Do the customer names differ between the two reports simply because one report gives you, say, 11 characters of the name, and the other report gives you, say, 20 characters?
Or is there something else going on, like all of the Inc., Ltd., etc. get dropped? This would be pretty unusual, but stranger things seem to get programmed from time to time.
It's a common problem, and I'm afraid there's no magic bullet. Like you say, stemming the key field to the first word is often too crude a filter. But you can try a "fuzzy" approach - create a calculated field which stems to the first word, and one to the first two and so on, then create external lookups joining on these. Then filter the null values appropriately so that you get the most exact matches scoring highest - "ABC Company Inc of Michigan" might score 5, down to "ABC" matching scoring 1. You can always use the UPPER() and STRIP() functions to help get matches - you don't want Abc not to match A.B.C.
Watch out for running in to too many fields, exceeding the maximum data length, having too many external lookups in a project etc.
Thank you both for your help and advice -
Unfortunately, the names are indeed programmed differently in the 2 different reports. And with so many of them, I'm not sure a manual lookup table was going to help me much since the customer names could change month to month.
I may try the 'fuzzy' approach for a few of the known offenders and see how that goes.
Thank you both!
If you know you should be able to expect a match month my month you might consider first analysing just the two sets of names with a view to pre-preparing them for a later connection.
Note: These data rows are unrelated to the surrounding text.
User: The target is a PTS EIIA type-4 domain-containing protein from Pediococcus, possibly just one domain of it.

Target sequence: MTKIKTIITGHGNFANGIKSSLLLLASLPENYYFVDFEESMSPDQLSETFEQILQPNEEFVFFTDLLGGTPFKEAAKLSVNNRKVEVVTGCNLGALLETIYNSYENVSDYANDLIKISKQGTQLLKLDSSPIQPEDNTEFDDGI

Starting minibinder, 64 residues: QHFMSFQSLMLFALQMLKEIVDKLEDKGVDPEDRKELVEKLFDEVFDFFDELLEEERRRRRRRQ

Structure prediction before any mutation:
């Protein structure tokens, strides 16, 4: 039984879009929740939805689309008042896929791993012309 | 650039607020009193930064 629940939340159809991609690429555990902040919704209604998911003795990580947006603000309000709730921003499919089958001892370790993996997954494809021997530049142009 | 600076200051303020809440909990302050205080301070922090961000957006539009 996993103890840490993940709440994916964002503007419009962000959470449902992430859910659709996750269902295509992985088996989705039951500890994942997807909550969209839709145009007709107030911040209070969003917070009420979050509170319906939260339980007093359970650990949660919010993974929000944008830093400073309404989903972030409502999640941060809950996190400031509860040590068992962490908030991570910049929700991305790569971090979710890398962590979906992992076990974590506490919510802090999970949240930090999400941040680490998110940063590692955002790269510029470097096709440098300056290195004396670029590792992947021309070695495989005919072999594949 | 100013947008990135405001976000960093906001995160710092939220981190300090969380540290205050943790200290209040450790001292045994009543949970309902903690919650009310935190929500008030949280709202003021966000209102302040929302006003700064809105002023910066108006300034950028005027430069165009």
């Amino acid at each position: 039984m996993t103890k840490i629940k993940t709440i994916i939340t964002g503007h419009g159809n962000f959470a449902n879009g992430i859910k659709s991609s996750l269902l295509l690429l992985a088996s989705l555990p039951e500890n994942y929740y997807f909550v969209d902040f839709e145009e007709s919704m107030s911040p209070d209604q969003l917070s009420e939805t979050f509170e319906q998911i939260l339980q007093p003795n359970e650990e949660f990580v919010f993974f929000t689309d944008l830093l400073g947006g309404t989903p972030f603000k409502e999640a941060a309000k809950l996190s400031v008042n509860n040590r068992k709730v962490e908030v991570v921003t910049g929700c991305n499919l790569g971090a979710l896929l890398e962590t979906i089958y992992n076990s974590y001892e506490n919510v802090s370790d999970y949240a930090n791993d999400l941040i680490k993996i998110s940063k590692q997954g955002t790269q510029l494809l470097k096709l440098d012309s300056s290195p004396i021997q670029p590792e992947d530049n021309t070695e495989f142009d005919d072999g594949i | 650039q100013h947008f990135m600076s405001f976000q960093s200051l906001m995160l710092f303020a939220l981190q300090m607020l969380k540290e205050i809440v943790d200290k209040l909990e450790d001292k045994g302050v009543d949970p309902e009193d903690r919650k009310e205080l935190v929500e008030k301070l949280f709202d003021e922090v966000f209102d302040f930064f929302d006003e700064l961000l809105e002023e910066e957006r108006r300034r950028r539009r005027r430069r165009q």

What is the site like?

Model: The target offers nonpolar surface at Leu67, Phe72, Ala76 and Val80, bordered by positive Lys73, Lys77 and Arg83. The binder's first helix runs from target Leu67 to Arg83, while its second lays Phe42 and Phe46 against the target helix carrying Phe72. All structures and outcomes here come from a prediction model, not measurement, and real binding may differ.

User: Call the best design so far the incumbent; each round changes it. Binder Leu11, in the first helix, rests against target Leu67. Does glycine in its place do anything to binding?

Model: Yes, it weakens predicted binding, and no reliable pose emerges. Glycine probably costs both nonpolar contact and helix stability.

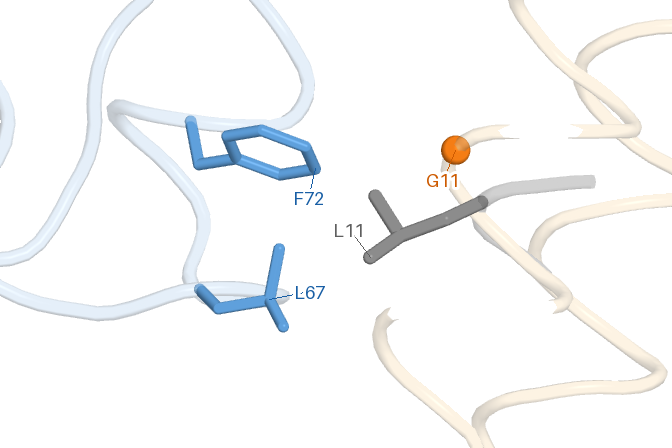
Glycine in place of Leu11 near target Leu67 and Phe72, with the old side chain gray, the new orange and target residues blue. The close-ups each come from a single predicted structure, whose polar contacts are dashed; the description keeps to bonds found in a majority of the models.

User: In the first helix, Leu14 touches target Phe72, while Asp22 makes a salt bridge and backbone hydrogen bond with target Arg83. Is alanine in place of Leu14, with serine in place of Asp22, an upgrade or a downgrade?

So, thinking 'aloud', to a match comparison for just the names (or names and anything else that might help!) between the two reports for a period. You might also 'normalise' the names, taking out spaces and punctuation for example, and check the results when the normalised fields are compared as well. One could do more perhaps but let's keep it simple for now.
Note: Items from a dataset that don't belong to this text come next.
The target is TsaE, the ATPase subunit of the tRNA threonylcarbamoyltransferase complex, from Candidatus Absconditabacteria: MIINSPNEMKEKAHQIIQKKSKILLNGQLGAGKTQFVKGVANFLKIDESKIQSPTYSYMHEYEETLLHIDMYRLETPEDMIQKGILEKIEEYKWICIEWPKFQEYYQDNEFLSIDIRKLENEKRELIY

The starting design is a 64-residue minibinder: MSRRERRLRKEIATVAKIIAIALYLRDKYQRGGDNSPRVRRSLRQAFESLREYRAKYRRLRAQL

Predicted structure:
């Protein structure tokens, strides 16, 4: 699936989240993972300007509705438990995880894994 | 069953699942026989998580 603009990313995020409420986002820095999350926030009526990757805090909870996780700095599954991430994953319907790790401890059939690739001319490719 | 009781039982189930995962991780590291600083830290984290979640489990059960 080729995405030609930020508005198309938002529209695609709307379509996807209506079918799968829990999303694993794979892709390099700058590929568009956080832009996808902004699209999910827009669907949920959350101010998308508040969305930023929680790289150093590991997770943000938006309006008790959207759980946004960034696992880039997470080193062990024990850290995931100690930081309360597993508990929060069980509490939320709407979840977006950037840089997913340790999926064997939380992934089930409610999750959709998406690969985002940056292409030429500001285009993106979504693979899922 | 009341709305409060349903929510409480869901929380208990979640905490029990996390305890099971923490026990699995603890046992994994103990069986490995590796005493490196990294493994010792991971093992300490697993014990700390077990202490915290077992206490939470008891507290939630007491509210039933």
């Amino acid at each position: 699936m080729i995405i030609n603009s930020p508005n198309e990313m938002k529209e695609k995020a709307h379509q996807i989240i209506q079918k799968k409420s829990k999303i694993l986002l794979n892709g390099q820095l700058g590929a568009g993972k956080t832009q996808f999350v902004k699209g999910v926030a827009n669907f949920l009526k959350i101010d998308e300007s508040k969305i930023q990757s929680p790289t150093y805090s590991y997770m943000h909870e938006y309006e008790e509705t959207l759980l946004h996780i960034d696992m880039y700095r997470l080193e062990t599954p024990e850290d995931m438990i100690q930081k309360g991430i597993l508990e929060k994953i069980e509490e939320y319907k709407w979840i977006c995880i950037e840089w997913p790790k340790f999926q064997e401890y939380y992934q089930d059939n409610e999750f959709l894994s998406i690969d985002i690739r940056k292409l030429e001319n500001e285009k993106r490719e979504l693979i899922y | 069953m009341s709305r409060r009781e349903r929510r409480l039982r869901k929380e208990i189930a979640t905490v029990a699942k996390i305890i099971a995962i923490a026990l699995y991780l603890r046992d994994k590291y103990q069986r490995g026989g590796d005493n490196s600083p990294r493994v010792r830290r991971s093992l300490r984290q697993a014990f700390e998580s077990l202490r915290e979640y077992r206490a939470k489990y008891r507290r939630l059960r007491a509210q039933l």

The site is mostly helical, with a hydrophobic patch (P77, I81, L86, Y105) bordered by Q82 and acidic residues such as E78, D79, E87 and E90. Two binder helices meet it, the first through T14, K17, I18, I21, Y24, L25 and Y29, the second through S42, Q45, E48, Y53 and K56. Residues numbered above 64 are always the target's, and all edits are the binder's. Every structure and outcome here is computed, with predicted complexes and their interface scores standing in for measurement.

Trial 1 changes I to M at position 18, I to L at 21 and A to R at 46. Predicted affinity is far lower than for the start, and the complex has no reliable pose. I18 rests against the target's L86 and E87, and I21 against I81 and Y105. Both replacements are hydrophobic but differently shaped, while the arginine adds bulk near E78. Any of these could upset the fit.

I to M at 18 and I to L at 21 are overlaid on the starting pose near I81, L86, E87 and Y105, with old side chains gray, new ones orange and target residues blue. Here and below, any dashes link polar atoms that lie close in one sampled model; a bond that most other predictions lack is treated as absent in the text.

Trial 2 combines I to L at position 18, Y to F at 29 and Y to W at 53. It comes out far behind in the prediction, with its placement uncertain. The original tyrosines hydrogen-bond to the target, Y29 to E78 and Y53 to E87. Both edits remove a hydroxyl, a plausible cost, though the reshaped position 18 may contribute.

If both checks are OK you would appear not to have a problem - though there might be exceptions to that but is there are then you have some real data matching issues anyway that would require much more rigorous attention!
If one matches but the other doesn't a small correction may be required. If a name has no matches it would need to be investigated. It is likely that relatively few unmatched records will appear if the data is at all reasonable.
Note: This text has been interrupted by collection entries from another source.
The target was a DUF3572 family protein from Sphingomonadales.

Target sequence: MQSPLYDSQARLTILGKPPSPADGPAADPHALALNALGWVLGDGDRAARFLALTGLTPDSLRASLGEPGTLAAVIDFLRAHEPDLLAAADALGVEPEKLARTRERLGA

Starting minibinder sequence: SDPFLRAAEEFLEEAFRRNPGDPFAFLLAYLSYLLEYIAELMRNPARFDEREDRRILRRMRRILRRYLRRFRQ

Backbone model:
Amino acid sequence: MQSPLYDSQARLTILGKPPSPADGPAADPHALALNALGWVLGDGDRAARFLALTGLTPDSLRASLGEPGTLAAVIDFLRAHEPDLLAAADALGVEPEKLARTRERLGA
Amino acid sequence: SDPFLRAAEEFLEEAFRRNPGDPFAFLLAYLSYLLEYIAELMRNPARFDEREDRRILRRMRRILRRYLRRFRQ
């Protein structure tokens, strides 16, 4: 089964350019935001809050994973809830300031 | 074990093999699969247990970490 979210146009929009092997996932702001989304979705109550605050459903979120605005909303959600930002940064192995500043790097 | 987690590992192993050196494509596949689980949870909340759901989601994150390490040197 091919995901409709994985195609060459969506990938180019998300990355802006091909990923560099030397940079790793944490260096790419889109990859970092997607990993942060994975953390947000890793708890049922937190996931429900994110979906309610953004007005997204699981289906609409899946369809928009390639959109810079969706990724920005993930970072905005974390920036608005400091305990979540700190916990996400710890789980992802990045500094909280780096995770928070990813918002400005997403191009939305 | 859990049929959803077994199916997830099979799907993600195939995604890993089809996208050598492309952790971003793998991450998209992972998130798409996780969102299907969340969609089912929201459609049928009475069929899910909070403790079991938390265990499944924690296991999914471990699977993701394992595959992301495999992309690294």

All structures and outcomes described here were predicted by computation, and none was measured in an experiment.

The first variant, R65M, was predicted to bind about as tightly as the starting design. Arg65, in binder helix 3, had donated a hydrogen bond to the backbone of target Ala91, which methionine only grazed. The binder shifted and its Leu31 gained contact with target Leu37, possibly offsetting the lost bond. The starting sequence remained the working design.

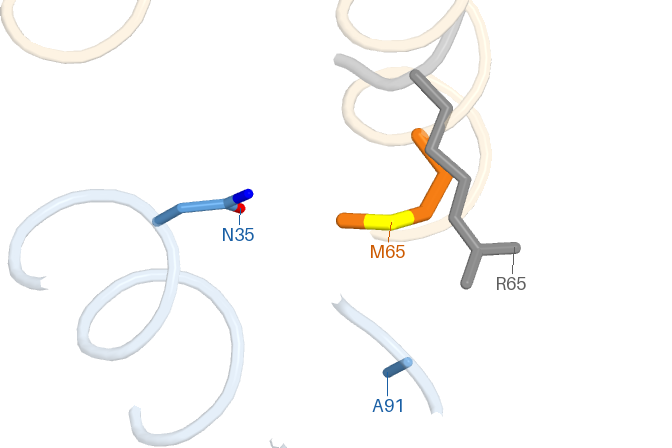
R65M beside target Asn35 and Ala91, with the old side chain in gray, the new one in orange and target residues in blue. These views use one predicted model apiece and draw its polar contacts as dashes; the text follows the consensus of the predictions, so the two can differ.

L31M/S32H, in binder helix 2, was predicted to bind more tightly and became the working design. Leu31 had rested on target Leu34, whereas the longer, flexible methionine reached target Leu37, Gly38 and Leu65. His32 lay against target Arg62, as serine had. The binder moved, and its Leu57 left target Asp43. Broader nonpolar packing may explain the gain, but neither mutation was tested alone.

From the resulting extractions you could build a simple look up file for use as an EXTERNAL lookup. Make this a notepad text file, or perhaps a simple Excel table and it would be easy to amend it as required - manually if necessary and therefore derive an accurate and usable cross reference table as a basis for future use. Presumably once created the lookup entry would have some consistency and use period by period so changes are likely to be low volume.
Just a few thoughts to mull over.
Just a thought, you mentioned that the names COULD change month to month. Does this mean many remain the same over time?
If that is the case I would make an outside table with a key field, and both variations of the customer names.
i.e. Customer Key 1, ABC Inc, ABC incorporated.
Then use this table every month and update as required. Then use a Monarch look up to see if you can find either spelling.
OR do the customers change so much that this would not be possible at all??